* [Records contained in a dataset]:
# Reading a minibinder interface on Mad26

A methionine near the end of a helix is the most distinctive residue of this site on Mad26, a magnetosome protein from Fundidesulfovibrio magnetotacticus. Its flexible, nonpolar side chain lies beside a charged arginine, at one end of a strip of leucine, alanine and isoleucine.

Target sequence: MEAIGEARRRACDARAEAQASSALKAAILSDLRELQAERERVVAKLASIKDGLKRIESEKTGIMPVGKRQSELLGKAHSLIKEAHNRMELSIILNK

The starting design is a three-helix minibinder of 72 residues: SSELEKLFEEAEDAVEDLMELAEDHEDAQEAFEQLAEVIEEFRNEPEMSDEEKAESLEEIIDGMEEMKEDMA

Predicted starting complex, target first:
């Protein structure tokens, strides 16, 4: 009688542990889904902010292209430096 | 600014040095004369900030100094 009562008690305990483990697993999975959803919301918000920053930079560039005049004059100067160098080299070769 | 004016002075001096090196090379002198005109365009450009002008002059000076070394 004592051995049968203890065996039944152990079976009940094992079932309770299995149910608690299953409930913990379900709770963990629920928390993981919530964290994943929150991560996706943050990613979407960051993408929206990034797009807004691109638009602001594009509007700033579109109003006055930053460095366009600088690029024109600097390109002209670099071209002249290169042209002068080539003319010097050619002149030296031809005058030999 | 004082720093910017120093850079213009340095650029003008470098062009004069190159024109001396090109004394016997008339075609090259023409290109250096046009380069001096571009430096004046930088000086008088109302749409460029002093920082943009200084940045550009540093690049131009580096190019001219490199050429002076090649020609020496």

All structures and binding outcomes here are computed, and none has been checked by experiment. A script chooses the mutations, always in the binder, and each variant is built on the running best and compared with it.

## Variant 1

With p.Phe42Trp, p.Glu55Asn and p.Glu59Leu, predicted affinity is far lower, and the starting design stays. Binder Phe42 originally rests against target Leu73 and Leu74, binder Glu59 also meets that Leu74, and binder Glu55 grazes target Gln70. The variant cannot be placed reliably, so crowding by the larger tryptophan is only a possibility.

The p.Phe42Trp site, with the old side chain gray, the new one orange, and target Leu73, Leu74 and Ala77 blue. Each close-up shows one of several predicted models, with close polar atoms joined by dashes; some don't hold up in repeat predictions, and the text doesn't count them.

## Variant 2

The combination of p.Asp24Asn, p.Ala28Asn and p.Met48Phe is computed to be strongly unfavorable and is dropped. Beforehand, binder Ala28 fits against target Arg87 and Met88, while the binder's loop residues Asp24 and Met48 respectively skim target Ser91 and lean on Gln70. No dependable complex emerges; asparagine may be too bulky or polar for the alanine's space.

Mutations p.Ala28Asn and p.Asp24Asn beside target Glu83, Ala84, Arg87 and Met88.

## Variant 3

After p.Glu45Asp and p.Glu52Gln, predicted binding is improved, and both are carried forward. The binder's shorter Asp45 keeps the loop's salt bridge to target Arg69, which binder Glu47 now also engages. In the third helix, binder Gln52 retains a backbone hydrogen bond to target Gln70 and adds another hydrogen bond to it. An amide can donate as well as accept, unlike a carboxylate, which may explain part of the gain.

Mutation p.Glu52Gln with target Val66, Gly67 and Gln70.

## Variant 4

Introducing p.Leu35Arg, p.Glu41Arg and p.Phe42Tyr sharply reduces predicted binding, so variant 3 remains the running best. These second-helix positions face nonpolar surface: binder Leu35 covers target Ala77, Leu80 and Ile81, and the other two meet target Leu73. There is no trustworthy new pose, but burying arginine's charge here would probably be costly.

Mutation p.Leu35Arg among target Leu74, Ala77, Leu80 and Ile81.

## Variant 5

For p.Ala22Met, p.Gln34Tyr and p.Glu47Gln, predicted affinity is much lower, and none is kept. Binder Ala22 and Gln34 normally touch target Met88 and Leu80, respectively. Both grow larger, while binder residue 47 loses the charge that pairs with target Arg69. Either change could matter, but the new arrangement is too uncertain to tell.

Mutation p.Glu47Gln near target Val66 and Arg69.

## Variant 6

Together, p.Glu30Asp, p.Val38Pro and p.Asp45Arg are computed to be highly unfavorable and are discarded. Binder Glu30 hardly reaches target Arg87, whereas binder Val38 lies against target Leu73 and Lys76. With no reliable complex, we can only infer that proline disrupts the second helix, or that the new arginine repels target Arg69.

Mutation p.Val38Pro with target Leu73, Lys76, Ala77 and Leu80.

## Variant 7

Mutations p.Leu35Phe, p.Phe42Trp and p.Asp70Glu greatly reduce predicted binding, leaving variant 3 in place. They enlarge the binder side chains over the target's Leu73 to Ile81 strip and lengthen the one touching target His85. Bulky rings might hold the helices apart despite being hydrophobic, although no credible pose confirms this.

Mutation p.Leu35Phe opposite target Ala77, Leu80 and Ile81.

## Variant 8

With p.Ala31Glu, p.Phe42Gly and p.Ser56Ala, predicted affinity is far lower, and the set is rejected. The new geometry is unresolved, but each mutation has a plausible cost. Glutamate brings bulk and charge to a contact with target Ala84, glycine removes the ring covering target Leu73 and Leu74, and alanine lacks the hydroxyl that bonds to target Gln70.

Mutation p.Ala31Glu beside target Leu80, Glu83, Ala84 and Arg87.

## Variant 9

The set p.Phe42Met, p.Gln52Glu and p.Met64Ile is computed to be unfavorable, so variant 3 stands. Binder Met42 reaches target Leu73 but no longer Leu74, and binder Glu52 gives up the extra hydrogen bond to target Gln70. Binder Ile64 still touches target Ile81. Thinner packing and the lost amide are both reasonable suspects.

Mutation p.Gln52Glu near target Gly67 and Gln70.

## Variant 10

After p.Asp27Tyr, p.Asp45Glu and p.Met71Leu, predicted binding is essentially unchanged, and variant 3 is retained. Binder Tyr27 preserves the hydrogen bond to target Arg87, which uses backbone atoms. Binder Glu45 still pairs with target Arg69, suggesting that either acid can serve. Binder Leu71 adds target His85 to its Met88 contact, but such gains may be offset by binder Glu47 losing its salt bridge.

* [What you have to do]: Copy only the entries from the first line to the line with "Predicted starting complex, target", each exactly as it appears.

* [Written solution]:
# Reading a minibinder interface on Mad26

A methionine near the end of a helix is the most distinctive residue of this site on Mad26, a magnetosome protein from Fundidesulfovibrio magnetotacticus. Its flexible, nonpolar side chain lies beside a charged arginine, at one end of a strip of leucine, alanine and isoleucine.

Target sequence: MEAIGEARRRACDARAEAQASSALKAAILSDLRELQAERERVVAKLASIKDGLKRIESEKTGIMPVGKRQSELLGKAHSLIKEAHNRMELSIILNK

The starting design is a three-helix minibinder of 72 residues: SSELEKLFEEAEDAVEDLMELAEDHEDAQEAFEQLAEVIEEFRNEPEMSDEEKAESLEEIIDGMEEMKEDMA

Predicted starting complex, target first:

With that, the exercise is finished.